### Exercise directions:
Pictures aside, each record should be reproduced exactly.

[Stored dataset items]
+++
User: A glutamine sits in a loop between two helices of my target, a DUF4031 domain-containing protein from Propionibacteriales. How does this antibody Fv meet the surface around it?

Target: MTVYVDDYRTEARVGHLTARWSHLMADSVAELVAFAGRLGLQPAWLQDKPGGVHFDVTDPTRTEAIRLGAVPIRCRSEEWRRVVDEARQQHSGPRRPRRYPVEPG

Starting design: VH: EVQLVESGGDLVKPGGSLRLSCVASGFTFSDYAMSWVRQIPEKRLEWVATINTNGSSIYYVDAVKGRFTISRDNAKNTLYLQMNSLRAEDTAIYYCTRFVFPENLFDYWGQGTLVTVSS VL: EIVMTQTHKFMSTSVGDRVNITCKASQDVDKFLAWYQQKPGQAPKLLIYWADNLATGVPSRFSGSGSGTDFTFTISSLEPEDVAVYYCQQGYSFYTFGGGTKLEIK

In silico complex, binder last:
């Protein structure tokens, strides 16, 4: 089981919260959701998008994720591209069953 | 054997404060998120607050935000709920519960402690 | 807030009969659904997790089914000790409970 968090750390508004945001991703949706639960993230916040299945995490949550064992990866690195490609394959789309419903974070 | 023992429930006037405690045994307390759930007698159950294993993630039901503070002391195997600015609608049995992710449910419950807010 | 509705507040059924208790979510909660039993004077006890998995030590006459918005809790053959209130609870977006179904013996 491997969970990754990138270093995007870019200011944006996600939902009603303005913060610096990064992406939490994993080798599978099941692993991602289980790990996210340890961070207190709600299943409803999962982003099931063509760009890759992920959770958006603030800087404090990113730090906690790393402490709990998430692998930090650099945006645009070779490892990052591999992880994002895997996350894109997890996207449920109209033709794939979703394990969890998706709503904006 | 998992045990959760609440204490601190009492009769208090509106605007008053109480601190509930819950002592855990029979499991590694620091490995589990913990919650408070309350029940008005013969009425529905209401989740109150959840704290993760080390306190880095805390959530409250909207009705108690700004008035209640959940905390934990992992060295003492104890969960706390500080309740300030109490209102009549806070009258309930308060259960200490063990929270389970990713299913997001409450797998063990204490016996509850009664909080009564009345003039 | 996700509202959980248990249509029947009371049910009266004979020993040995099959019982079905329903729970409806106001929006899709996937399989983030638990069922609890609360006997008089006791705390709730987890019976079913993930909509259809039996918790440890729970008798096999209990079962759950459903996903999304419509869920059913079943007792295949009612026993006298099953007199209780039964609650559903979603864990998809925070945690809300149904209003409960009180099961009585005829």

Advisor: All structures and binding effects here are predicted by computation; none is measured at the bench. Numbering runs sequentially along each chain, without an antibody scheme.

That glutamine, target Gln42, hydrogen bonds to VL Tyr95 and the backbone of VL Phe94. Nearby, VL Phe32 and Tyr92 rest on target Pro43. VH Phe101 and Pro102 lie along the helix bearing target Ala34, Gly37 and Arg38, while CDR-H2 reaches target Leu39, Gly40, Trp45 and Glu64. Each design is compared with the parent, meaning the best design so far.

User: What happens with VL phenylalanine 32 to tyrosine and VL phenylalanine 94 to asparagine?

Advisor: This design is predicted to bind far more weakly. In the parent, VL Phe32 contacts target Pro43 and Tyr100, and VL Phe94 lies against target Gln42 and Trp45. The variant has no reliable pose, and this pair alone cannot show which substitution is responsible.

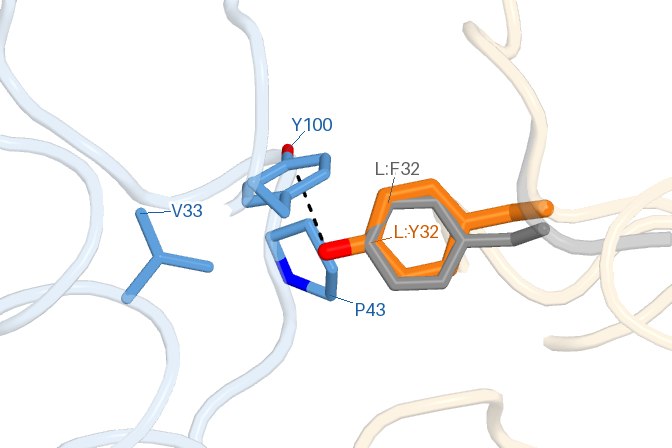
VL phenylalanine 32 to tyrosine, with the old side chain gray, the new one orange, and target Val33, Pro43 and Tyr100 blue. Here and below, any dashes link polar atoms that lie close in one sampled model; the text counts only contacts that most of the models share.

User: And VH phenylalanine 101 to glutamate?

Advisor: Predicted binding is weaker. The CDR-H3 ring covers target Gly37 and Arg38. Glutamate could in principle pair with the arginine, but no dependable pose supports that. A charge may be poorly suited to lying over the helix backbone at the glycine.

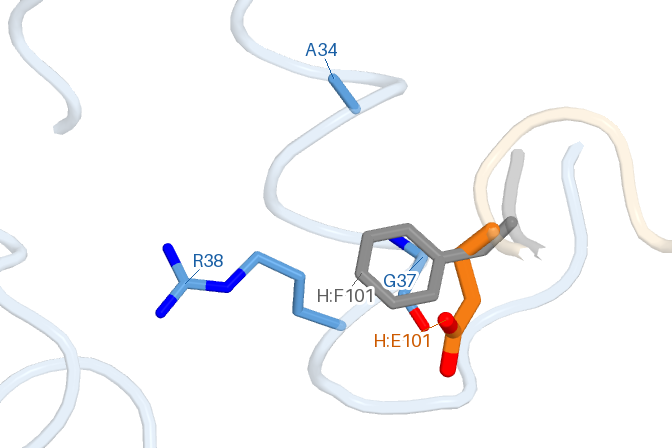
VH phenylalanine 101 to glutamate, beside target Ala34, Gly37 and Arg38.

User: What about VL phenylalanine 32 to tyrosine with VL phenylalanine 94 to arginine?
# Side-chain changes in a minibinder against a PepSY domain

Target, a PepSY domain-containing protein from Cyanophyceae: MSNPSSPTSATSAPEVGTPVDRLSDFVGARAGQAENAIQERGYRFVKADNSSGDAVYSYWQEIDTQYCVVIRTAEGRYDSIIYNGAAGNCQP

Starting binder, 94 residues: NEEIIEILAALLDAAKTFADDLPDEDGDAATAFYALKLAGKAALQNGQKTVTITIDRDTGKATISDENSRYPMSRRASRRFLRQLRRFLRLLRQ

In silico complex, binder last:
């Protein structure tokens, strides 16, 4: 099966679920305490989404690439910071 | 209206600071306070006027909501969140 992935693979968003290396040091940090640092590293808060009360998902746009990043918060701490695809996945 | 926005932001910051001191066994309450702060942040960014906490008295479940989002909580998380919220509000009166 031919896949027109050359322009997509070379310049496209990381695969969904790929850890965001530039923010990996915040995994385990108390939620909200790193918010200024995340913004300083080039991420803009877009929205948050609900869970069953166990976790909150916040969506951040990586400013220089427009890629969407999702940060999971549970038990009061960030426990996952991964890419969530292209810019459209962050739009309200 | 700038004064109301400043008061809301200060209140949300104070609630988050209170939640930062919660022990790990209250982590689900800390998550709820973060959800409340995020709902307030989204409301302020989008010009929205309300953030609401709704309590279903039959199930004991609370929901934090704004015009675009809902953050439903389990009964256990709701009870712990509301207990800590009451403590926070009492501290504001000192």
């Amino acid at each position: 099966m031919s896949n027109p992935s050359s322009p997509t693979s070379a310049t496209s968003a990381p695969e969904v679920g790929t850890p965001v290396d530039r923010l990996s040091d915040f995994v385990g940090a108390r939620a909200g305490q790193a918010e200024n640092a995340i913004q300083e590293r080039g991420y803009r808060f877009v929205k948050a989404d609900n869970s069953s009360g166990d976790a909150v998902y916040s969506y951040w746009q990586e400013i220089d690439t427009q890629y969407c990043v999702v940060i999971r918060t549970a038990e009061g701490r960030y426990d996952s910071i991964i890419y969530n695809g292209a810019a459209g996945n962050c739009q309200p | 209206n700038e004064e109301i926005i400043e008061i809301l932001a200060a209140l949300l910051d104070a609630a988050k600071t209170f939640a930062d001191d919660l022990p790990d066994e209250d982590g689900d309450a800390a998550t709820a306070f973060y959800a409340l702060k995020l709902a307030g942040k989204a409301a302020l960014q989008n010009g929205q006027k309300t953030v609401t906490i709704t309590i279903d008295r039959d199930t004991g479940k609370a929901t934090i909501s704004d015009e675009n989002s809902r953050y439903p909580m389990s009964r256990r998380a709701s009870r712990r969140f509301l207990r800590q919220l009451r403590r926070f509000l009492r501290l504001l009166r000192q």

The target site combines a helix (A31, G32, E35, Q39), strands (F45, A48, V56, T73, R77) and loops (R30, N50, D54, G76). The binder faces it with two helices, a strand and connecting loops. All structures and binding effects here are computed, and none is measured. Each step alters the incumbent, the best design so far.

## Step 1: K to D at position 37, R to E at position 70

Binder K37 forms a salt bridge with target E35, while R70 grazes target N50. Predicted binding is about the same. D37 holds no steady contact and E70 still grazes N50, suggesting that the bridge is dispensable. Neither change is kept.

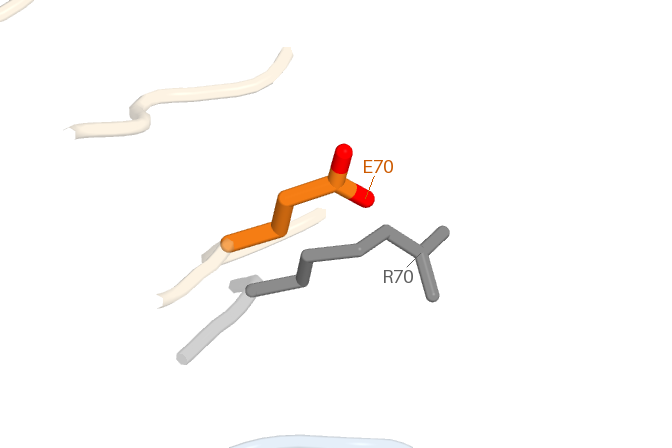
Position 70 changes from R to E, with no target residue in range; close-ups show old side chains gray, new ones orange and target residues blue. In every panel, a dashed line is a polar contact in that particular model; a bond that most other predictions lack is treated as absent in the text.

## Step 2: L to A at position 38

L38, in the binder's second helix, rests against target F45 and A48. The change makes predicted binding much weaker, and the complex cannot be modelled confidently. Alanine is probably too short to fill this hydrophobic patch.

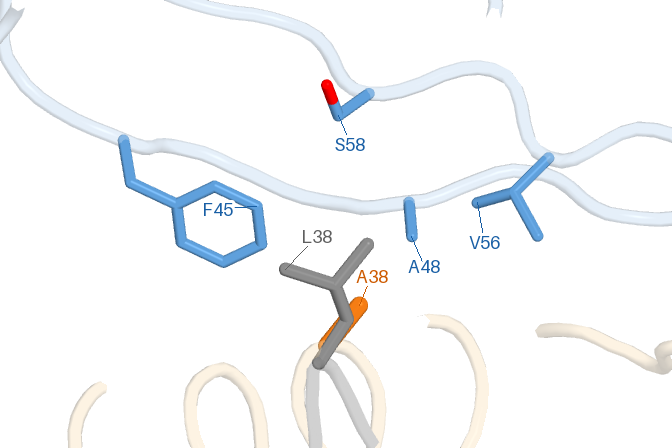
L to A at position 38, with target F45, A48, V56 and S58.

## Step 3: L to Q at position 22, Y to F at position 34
+++
### Solved problem:
User: A glutamine sits in a loop between two helices of my target, a DUF4031 domain-containing protein from Propionibacteriales. How does this antibody Fv meet the surface around it?

Target: MTVYVDDYRTEARVGHLTARWSHLMADSVAELVAFAGRLGLQPAWLQDKPGGVHFDVTDPTRTEAIRLGAVPIRCRSEEWRRVVDEARQQHSGPRRPRRYPVEPG

Starting design: VH: EVQLVESGGDLVKPGGSLRLSCVASGFTFSDYAMSWVRQIPEKRLEWVATINTNGSSIYYVDAVKGRFTISRDNAKNTLYLQMNSLRAEDTAIYYCTRFVFPENLFDYWGQGTLVTVSS VL: EIVMTQTHKFMSTSVGDRVNITCKASQDVDKFLAWYQQKPGQAPKLLIYWADNLATGVPSRFSGSGSGTDFTFTISSLEPEDVAVYYCQQGYSFYTFGGGTKLEIK

In silico complex, binder last:
């Protein structure tokens, strides 16, 4: 089981919260959701998008994720591209069953 | 054997404060998120607050935000709920519960402690 | 807030009969659904997790089914000790409970 968090750390508004945001991703949706639960993230916040299945995490949550064992990866690195490609394959789309419903974070 | 023992429930006037405690045994307390759930007698159950294993993630039901503070002391195997600015609608049995992710449910419950807010 | 509705507040059924208790979510909660039993004077006890998995030590006459918005809790053959209130609870977006179904013996 491997969970990754990138270093995007870019200011944006996600939902009603303005913060610096990064992406939490994993080798599978099941692993991602289980790990996210340890961070207190709600299943409803999962982003099931063509760009890759992920959770958006603030800087404090990113730090906690790393402490709990998430692998930090650099945006645009070779490892990052591999992880994002895997996350894109997890996207449920109209033709794939979703394990969890998706709503904006 | 998992045990959760609440204490601190009492009769208090509106605007008053109480601190509930819950002592855990029979499991590694620091490995589990913990919650408070309350029940008005013969009425529905209401989740109150959840704290993760080390306190880095805390959530409250909207009705108690700004008035209640959940905390934990992992060295003492104890969960706390500080309740300030109490209102009549806070009258309930308060259960200490063990929270389970990713299913997001409450797998063990204490016996509850009664909080009564009345003039 | 996700509202959980248990249509029947009371049910009266004979020993040995099959019982079905329903729970409806106001929006899709996937399989983030638990069922609890609360006997008089006791705390709730987890019976079913993930909509259809039996918790440890729970008798096999209990079962759950459903996903999304419509869920059913079943007792295949009612026993006298099953007199209780039964609650559903979603864990998809925070945690809300149904209003409960009180099961009585005829």

Advisor: All structures and binding effects here are predicted by computation; none is measured at the bench. Numbering runs sequentially along each chain, without an antibody scheme.

That glutamine, target Gln42, hydrogen bonds to VL Tyr95 and the backbone of VL Phe94. Nearby, VL Phe32 and Tyr92 rest on target Pro43. VH Phe101 and Pro102 lie along the helix bearing target Ala34, Gly37 and Arg38, while CDR-H2 reaches target Leu39, Gly40, Trp45 and Glu64. Each design is compared with the parent, meaning the best design so far.

User: What happens with VL phenylalanine 32 to tyrosine and VL phenylalanine 94 to asparagine?

Advisor: This design is predicted to bind far more weakly. In the parent, VL Phe32 contacts target Pro43 and Tyr100, and VL Phe94 lies against target Gln42 and Trp45. The variant has no reliable pose, and this pair alone cannot show which substitution is responsible.

VL phenylalanine 32 to tyrosine, with the old side chain gray, the new one orange, and target Val33, Pro43 and Tyr100 blue. Here and below, any dashes link polar atoms that lie close in one sampled model; the text counts only contacts that most of the models share.

User: And VH phenylalanine 101 to glutamate?

Advisor: Predicted binding is weaker. The CDR-H3 ring covers target Gly37 and Arg38. Glutamate could in principle pair with the arginine, but no dependable pose supports that. A charge may be poorly suited to lying over the helix backbone at the glycine.

VH phenylalanine 101 to glutamate, beside target Ala34, Gly37 and Arg38.

User: What about VL phenylalanine 32 to tyrosine with VL phenylalanine 94 to arginine?
# Side-chain changes in a minibinder against a PepSY domain

Target, a PepSY domain-containing protein from Cyanophyceae: MSNPSSPTSATSAPEVGTPVDRLSDFVGARAGQAENAIQERGYRFVKADNSSGDAVYSYWQEIDTQYCVVIRTAEGRYDSIIYNGAAGNCQP

Starting binder, 94 residues: NEEIIEILAALLDAAKTFADDLPDEDGDAATAFYALKLAGKAALQNGQKTVTITIDRDTGKATISDENSRYPMSRRASRRFLRQLRRFLRLLRQ

In silico complex, binder last:
């Protein structure tokens, strides 16, 4: 099966679920305490989404690439910071 | 209206600071306070006027909501969140 992935693979968003290396040091940090640092590293808060009360998902746009990043918060701490695809996945 | 926005932001910051001191066994309450702060942040960014906490008295479940989002909580998380919220509000009166 031919896949027109050359322009997509070379310049496209990381695969969904790929850890965001530039923010990996915040995994385990108390939620909200790193918010200024995340913004300083080039991420803009877009929205948050609900869970069953166990976790909150916040969506951040990586400013220089427009890629969407999702940060999971549970038990009061960030426990996952991964890419969530292209810019459209962050739009309200 | 700038004064109301400043008061809301200060209140949300104070609630988050209170939640930062919660022990790990209250982590689900800390998550709820973060959800409340995020709902307030989204409301302020989008010009929205309300953030609401709704309590279903039959199930004991609370929901934090704004015009675009809902953050439903389990009964256990709701009870712990509301207990800590009451403590926070009492501290504001000192």
């Amino acid at each position: 099966m031919s896949n027109p992935s050359s322009p997509t693979s070379a310049t496209s968003a990381p695969e969904v679920g790929t850890p965001v290396d530039r923010l990996s040091d915040f995994v385990g940090a108390r939620a909200g305490q790193a918010e200024n640092a995340i913004q300083e590293r080039g991420y803009r808060f877009v929205k948050a989404d609900n869970s069953s009360g166990d976790a909150v998902y916040s969506y951040w746009q990586e400013i220089d690439t427009q890629y969407c990043v999702v940060i999971r918060t549970a038990e009061g701490r960030y426990d996952s910071i991964i890419y969530n695809g292209a810019a459209g996945n962050c739009q309200p | 209206n700038e004064e109301i926005i400043e008061i809301l932001a200060a209140l949300l910051d104070a609630a988050k600071t209170f939640a930062d001191d919660l022990p790990d066994e209250d982590g689900d309450a800390a998550t709820a306070f973060y959800a409340l702060k995020l709902a307030g942040k989204a409301a302020l960014q989008n010009g929205q006027k309300t953030v609401t906490i709704t309590i279903d008295r039959d199930t004991g479940k609370a929901t934090i909501s704004d015009e675009n989002s809902r953050y439903p909580m389990s009964r256990r998380a709701s009870r712990r969140f509301l207990r800590q919220l009451r403590r926070f509000l009492r501290l504001l009166r000192q």

The target site combines a helix (A31, G32, E35, Q39), strands (F45, A48, V56, T73, R77) and loops (R30, N50, D54, G76). The binder faces it with two helices, a strand and connecting loops. All structures and binding effects here are computed, and none is measured. Each step alters the incumbent, the best design so far.

## Step 1: K to D at position 37, R to E at position 70

Binder K37 forms a salt bridge with target E35, while R70 grazes target N50. Predicted binding is about the same. D37 holds no steady contact and E70 still grazes N50, suggesting that the bridge is dispensable. Neither change is kept.

Position 70 changes from R to E, with no target residue in range; close-ups show old side chains gray, new ones orange and target residues blue. In every panel, a dashed line is a polar contact in that particular model; a bond that most other predictions lack is treated as absent in the text.

## Step 2: L to A at position 38

L38, in the binder's second helix, rests against target F45 and A48. The change makes predicted binding much weaker, and the complex cannot be modelled confidently. Alanine is probably too short to fill this hydrophobic patch.

L to A at position 38, with target F45, A48, V56 and S58.

## Step 3: L to Q at position 22, Y to F at position 34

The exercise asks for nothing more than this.